Sydney, Feb 27, 2026, 18:24 AEDT — The market’s done for the day.
- IAG settled at A$6.61 on Friday, slipping 0.2% for the session and booking a 6.6% loss for the week.
- PERILS has pegged initial industry losses from the January Victoria bushfires at A$786 million.
- Attention now shifts to claims and capital updates, as IAG’s interim dividend lands on March 13.
Insurance Australia Group Ltd closed out Friday at A$6.61, slipping 0.23% for the session. That eased the pace of losses from earlier in the week, but didn’t undo the damage; shares have fallen roughly 6.6% since last Friday’s close after a string of rough days.
With Australia’s market closed until Monday, investors are zeroing in on catastrophe-loss news, gauging what it could mean for claims and reinsurance costs sector-wide. On Thursday, catastrophe data firm PERILS set its initial insurance market loss figure for the Victoria bushfires (Jan. 7–13) at A$786 million. The company plans to release an updated estimate April 13.

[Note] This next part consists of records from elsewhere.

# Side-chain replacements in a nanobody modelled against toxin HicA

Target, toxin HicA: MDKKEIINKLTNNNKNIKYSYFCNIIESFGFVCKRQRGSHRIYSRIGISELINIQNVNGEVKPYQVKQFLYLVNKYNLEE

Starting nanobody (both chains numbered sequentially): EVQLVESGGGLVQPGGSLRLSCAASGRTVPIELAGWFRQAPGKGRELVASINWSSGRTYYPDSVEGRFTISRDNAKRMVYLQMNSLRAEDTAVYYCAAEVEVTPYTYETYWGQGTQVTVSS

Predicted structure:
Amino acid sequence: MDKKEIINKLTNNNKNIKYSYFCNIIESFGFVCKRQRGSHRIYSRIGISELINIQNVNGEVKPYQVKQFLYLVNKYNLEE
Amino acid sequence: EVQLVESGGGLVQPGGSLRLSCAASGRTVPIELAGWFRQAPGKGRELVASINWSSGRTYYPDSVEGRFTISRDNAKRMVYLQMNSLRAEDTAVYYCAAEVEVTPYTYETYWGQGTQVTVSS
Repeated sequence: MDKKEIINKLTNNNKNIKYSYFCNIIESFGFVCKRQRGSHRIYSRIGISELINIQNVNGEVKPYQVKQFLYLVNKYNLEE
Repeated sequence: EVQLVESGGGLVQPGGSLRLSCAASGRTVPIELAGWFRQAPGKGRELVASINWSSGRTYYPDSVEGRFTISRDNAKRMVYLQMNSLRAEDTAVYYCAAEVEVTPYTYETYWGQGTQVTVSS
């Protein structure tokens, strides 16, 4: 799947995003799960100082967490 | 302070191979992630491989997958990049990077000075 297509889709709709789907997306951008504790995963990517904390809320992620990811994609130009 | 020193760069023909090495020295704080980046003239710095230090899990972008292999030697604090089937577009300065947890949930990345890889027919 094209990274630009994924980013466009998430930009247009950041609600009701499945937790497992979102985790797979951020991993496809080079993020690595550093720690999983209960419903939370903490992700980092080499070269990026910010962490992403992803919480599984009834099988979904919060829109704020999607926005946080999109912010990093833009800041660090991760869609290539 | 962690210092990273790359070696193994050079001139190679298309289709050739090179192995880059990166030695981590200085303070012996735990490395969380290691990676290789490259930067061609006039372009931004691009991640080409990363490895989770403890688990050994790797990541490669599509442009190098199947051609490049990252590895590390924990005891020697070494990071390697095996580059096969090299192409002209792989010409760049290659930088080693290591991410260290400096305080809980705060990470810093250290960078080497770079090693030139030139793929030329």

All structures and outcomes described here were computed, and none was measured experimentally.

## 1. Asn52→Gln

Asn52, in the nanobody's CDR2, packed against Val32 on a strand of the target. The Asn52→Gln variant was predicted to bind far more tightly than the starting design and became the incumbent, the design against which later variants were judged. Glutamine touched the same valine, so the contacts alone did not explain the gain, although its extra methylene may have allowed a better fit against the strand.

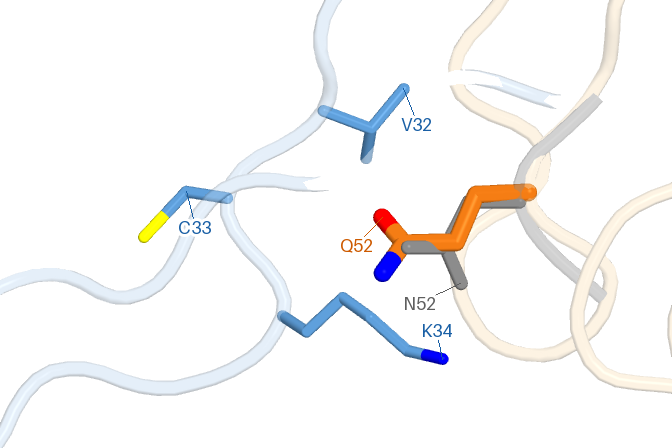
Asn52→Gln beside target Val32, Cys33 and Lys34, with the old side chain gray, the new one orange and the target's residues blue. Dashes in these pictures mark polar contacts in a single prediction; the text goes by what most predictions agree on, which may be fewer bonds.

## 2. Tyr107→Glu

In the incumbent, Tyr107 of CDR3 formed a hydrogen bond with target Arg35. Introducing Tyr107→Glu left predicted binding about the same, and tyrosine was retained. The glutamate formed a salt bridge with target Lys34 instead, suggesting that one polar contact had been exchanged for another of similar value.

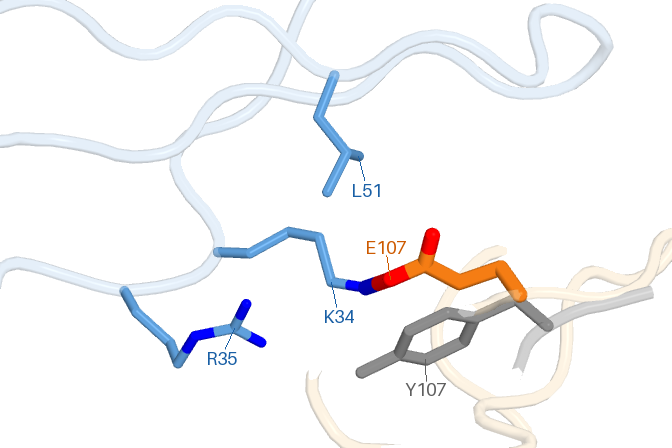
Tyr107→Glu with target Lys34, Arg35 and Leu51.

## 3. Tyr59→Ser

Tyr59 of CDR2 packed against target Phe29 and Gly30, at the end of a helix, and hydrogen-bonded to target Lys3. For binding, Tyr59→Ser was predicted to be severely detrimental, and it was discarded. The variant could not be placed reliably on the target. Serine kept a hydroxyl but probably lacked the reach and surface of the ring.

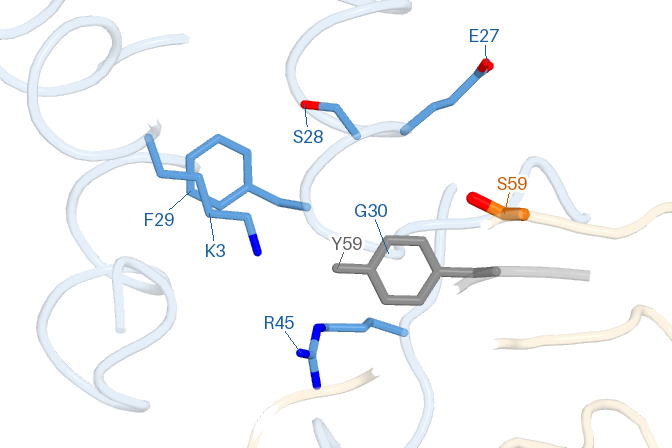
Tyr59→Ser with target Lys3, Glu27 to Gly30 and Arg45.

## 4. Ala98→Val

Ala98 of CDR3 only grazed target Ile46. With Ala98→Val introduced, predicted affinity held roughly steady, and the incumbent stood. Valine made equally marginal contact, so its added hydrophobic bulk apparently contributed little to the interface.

IAG has been quick to react to anything affecting claims, especially after highlighting increased weather-related costs and weaker investment income at its half-year update earlier this month. “Various major hailstorms and severe weather events … resulted in significant claims for insurers,” CEO Nick Hawkins said at the time. The company kept its full-year insurance profit target in place and announced a A$200 million buyback. (Natural peril costs refer to claims from events like storms, floods and bushfires.) Reuters
Trading ran flat late in the session, with the S&P/ASX 200 ticking up just 0.03% by Friday’s close.
Income-focused shareholders are watching IAG, with its interim dividend of 12 Australian cents having gone ex-dividend Feb. 17, market data show. The payout lands March 13.
The dividend and buyback offer a nudge to sentiment at the edges, but the real story for general insurers remains the scale and timing of catastrophe losses—and crucially, how much of that ends up with reinsurers instead of staying on insurers’ own balance sheets.
Bulls face a clear risk here: if claims from late-summer weather come in above forecasts—or if bushfire and storm loss estimates increase as more data comes in—earnings expectations could take a hit, leaving the stock stuck around its recent lows.
QBE and Suncorp, among IAG’s domestic rivals, often track the same shifts in peril-related costs. When trading resumes, expect sector-wide moves to draw as much attention from investors as any single company story.
On deck: the Monday open, fresh catastrophe claims news from companies or the sector, and those two key dates investors are tracking — IAG’s dividend lands March 13, while PERILS has an April 13 loss update scheduled.